Exercise prompt:
Reproduce exactly, and only, the lines running from the start of the entries below to the line containing "Predicted starting complex, target".

Data to examine:
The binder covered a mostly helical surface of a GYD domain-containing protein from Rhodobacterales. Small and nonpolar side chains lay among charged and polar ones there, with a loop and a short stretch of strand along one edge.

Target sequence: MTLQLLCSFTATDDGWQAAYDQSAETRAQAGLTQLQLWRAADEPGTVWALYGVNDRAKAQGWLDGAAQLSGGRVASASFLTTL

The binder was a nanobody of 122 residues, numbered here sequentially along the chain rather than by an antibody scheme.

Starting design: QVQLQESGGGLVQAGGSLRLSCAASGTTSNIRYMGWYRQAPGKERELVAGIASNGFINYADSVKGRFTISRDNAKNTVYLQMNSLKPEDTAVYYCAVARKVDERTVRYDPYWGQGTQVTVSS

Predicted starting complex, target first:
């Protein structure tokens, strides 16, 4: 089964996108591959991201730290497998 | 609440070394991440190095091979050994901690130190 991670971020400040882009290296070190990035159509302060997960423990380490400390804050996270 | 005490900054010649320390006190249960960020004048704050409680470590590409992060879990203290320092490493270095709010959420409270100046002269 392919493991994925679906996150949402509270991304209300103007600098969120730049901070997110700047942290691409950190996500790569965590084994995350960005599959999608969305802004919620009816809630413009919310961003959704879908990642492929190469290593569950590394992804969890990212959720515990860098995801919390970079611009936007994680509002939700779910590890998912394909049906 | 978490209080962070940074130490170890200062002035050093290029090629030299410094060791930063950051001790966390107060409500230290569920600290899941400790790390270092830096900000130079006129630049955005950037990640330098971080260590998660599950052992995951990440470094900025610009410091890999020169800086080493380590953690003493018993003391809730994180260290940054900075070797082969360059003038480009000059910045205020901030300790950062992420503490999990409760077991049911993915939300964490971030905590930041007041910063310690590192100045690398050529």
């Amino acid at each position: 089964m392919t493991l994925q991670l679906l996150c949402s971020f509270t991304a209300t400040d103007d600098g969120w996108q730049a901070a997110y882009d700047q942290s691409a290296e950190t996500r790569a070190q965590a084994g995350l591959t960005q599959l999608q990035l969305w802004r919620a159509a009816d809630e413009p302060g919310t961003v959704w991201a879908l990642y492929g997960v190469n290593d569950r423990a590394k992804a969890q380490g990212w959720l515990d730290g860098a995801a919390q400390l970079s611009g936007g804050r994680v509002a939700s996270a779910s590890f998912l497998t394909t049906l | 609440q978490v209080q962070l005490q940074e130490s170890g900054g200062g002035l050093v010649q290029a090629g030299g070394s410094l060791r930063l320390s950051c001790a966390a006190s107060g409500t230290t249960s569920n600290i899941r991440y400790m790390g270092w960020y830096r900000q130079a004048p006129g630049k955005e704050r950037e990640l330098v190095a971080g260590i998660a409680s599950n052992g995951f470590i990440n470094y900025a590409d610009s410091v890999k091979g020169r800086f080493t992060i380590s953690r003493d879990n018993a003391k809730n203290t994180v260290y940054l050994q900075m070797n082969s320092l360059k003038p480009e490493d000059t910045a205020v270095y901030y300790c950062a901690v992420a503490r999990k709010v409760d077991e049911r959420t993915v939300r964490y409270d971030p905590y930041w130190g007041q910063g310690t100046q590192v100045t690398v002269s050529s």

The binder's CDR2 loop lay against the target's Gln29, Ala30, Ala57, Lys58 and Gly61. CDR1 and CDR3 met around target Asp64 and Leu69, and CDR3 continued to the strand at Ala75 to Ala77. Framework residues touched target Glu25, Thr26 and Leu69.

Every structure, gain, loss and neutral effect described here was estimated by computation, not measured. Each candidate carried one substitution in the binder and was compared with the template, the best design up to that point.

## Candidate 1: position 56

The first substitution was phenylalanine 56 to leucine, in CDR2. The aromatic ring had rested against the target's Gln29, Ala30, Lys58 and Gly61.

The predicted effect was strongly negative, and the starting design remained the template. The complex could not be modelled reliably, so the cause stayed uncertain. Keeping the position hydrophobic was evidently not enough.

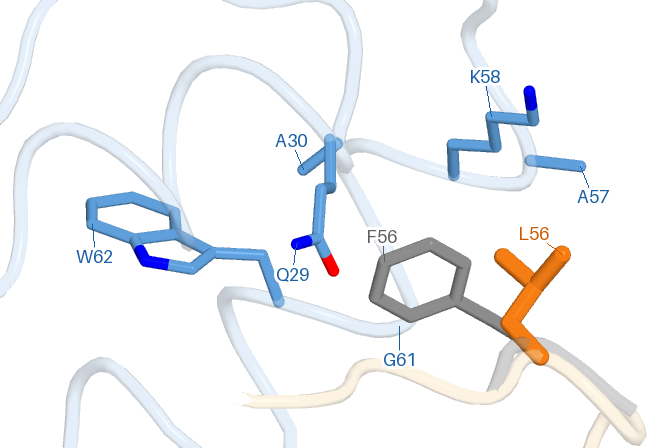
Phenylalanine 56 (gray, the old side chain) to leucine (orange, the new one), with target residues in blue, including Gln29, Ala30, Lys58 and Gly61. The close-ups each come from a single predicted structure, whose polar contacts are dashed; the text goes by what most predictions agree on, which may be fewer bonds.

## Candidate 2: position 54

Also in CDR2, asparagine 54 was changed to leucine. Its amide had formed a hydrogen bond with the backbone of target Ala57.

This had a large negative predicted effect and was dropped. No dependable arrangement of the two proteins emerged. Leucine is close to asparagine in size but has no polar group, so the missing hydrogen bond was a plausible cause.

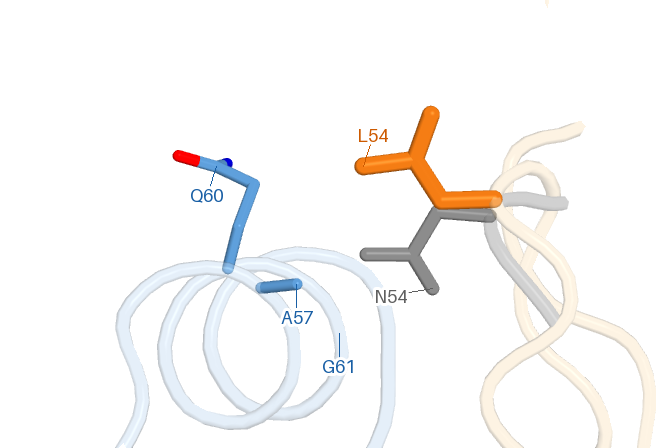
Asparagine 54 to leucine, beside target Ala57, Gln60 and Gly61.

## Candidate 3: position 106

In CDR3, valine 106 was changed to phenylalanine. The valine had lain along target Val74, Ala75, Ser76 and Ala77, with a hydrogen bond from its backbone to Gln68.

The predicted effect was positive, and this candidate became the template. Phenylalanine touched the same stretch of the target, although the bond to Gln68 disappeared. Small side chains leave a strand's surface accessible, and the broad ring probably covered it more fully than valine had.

Solution:
The binder covered a mostly helical surface of a GYD domain-containing protein from Rhodobacterales. Small and nonpolar side chains lay among charged and polar ones there, with a loop and a short stretch of strand along one edge.

Target sequence: MTLQLLCSFTATDDGWQAAYDQSAETRAQAGLTQLQLWRAADEPGTVWALYGVNDRAKAQGWLDGAAQLSGGRVASASFLTTL

The binder was a nanobody of 122 residues, numbered here sequentially along the chain rather than by an antibody scheme.

Starting design: QVQLQESGGGLVQAGGSLRLSCAASGTTSNIRYMGWYRQAPGKERELVAGIASNGFINYADSVKGRFTISRDNAKNTVYLQMNSLKPEDTAVYYCAVARKVDERTVRYDPYWGQGTQVTVSS

Predicted starting complex, target first:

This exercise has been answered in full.